As we drop below the error threshold, and reach beyond around 50 or 60 qubits, it quickly becomes impossible to simulate quantum circuits on a classical computer. The blue shaded region corresponds to the regime of NISQ technology, where applications in the next few years will be explored. Pushing towards limiting error rates of around one in a thousand, and with enough physical qubits to encode several tens of logical qubits, we reach the realm of useful error-corrected quantum computing. It is here that we start to reach the holy grail — the promised land of ideal quantum computing at scale.
What do we expect to find in this promised land? A large amount of theoretical work over the years allows us to say quite a bit about the rewards in store. In particular, this is where we will be able to run Shor’s factoring and Grover’s search algorithms*, perhaps the two canonical textbook examples of the power of quantum computing. Arguably, a more tantalising prospect is that of digital quantum simulation, which will allow us to use a quantum computer to replicate the behaviour of any other quantum system. This is expected to facilitate the design of new materials, and even of more efficient chemical reactions.
We also find a plethora of techniques based on the quantum linear systems algorithm* — also known as the HHL algorithm, after its founders — which provides an exponentially faster way of solving certain classes of linear equations. This may bring dramatic boosts to many real-world engineering and mathematics problems, including machine learning on large classical data sets, however thus far there has been little research on practical applications of the algorithm.
A very natural application for large-scale quantum computers is to the analysis of quantum data. At present, there are very few instances where we work with natively quantum data, since we neither produce it nor detect it. However, this will change as the use of quantum technologies becomes more widespread. The output of a quantum computer or simulator is a quantum state, while quantum sensors may eventually allow us to collect quantum data from other sources. Processing and analysing this information will necessarily require large, fault-tolerant quantum computers. One can envision the emergence of an entirely new ‘quantum data’ economy.
Looking to the near term
Having glanced into the far future, let’s bring ourselves back to where we are today. Currently, quantum computers are too small and noisy to be able to do anything a laptop can’t do. However, in the next few years, NISQ technologies may offer a path to quantum advantage that can be deployed for important applications such as chemistry and machine learning.
While we focused above on algorithms for gate-based quantum computers, such as VQE and QAOA, there are potentially other means of achieving quantum advantage in the near term. This involves the use of specialised hardware designed to perform only a single type of problem — quantum application-specific chips, if you will.
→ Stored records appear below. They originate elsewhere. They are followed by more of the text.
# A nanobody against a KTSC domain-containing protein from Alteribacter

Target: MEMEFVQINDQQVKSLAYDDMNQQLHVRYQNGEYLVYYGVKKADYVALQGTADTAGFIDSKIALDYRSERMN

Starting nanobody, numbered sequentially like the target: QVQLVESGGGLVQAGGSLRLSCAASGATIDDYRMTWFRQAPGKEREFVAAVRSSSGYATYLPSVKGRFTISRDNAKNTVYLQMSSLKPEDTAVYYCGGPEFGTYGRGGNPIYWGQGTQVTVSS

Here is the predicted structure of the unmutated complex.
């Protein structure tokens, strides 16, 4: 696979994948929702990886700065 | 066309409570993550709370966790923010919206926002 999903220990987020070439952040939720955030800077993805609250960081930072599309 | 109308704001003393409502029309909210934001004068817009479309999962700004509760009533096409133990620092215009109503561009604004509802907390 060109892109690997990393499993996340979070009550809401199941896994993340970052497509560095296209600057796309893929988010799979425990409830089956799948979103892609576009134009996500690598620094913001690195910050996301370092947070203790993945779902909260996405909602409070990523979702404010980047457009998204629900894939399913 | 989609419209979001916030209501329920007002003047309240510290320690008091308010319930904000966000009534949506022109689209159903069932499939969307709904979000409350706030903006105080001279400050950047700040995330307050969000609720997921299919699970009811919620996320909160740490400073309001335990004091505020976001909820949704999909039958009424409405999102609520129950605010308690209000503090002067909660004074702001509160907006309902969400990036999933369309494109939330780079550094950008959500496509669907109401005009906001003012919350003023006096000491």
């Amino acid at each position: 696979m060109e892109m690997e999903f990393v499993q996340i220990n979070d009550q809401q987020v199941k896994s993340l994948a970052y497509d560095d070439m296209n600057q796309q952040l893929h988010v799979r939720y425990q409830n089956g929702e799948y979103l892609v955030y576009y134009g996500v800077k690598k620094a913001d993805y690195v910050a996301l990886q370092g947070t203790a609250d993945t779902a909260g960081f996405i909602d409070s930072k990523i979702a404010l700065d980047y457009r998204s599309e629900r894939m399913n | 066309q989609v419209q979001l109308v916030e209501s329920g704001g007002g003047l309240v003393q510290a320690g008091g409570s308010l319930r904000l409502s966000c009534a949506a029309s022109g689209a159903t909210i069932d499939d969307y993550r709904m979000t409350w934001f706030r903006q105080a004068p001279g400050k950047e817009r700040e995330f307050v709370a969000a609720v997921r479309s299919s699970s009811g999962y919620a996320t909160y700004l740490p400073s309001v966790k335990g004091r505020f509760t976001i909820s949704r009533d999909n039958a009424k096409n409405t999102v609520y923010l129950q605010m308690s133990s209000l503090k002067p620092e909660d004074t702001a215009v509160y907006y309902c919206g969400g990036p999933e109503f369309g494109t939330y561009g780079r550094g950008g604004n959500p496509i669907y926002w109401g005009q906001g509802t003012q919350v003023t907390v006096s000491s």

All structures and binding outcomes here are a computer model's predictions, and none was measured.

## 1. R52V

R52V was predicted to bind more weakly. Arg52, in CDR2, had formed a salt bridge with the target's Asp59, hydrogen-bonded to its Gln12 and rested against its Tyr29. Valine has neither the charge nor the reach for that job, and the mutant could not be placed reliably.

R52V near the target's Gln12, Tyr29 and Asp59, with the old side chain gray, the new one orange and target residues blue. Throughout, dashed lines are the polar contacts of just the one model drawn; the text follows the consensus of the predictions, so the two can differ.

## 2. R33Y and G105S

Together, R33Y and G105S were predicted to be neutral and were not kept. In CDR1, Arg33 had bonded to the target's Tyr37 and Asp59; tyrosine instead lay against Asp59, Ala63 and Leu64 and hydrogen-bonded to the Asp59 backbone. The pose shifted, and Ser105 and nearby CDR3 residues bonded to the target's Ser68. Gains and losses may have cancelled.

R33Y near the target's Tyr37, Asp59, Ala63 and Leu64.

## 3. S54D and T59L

Two prominent examples of such devices include quantum annealers and boson samplers.
Quantum annealers will be the focus of an upcoming article, however our next post will describe the quest to demonstrate quantum advantage — a feat that some believe to be imminent.
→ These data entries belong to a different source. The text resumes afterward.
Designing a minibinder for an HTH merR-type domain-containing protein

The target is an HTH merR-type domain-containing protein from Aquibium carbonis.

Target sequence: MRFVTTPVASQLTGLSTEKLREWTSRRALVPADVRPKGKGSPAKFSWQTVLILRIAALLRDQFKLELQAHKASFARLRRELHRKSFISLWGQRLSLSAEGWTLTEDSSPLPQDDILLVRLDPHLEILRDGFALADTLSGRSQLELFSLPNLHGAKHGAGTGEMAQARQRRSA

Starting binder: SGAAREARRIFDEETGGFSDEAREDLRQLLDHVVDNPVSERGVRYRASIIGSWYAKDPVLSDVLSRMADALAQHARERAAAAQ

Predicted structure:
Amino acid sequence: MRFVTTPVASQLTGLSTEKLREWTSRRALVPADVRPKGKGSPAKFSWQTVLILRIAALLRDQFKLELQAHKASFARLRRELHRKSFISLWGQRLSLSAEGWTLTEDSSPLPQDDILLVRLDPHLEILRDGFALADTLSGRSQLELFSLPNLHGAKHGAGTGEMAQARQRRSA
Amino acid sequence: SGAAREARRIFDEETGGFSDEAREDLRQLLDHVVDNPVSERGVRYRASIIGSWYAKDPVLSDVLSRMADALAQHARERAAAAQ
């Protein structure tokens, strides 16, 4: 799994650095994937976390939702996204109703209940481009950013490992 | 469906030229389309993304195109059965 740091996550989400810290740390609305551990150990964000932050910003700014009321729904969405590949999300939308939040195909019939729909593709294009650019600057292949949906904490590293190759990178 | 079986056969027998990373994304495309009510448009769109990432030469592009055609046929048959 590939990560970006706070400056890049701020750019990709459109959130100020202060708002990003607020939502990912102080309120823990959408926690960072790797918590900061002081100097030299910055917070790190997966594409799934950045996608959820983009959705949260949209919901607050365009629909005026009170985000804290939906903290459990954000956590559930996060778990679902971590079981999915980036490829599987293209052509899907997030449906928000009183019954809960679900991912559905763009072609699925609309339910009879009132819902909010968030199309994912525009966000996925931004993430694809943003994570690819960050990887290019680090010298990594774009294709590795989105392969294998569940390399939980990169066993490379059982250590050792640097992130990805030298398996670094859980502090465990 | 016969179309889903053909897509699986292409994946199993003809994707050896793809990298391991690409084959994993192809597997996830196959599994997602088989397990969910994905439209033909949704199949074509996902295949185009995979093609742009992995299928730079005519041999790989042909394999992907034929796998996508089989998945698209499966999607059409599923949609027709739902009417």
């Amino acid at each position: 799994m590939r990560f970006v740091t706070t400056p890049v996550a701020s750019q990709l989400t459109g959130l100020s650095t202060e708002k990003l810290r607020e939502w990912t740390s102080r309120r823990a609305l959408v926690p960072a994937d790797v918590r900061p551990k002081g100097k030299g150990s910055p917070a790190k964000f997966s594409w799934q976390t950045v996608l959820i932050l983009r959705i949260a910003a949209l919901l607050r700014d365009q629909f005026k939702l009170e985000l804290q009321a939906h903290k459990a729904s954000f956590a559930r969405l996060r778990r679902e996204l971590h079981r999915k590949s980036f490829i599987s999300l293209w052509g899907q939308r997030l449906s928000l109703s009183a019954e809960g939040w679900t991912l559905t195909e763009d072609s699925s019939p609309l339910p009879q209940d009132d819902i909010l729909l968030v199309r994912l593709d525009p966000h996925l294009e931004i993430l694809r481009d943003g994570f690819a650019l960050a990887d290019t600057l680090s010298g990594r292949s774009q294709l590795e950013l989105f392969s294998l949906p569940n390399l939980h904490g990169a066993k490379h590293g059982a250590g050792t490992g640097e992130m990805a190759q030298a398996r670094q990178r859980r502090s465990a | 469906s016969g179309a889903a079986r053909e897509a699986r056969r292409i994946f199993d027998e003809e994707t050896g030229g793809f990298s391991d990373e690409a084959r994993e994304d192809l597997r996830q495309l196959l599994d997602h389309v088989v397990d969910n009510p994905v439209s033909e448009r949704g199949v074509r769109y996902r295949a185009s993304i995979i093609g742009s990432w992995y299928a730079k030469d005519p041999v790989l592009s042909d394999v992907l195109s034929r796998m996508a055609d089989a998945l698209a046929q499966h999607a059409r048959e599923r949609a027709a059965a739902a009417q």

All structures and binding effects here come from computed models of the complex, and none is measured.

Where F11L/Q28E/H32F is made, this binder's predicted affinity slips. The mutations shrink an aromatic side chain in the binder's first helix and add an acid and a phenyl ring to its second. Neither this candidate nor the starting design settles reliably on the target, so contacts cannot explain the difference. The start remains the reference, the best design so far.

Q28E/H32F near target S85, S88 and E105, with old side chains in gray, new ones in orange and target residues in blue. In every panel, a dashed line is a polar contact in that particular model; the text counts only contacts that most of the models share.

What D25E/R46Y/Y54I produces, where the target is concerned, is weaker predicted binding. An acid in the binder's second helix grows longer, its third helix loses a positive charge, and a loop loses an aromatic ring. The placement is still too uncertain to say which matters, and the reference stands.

* This is another story for another day, but algorithms such as Shor, Grover, and HHL actually require more than just a fault-tolerant and sufficiently large quantum computer. To maintain the speedups these algorithms offer, we also need an efficient way of loading classical data into a quantum superposition state. There are proposals for a device known as quantum random access memory (qRAM) to achieve this, however the question of how to actually build a practical qRAM remains very much open.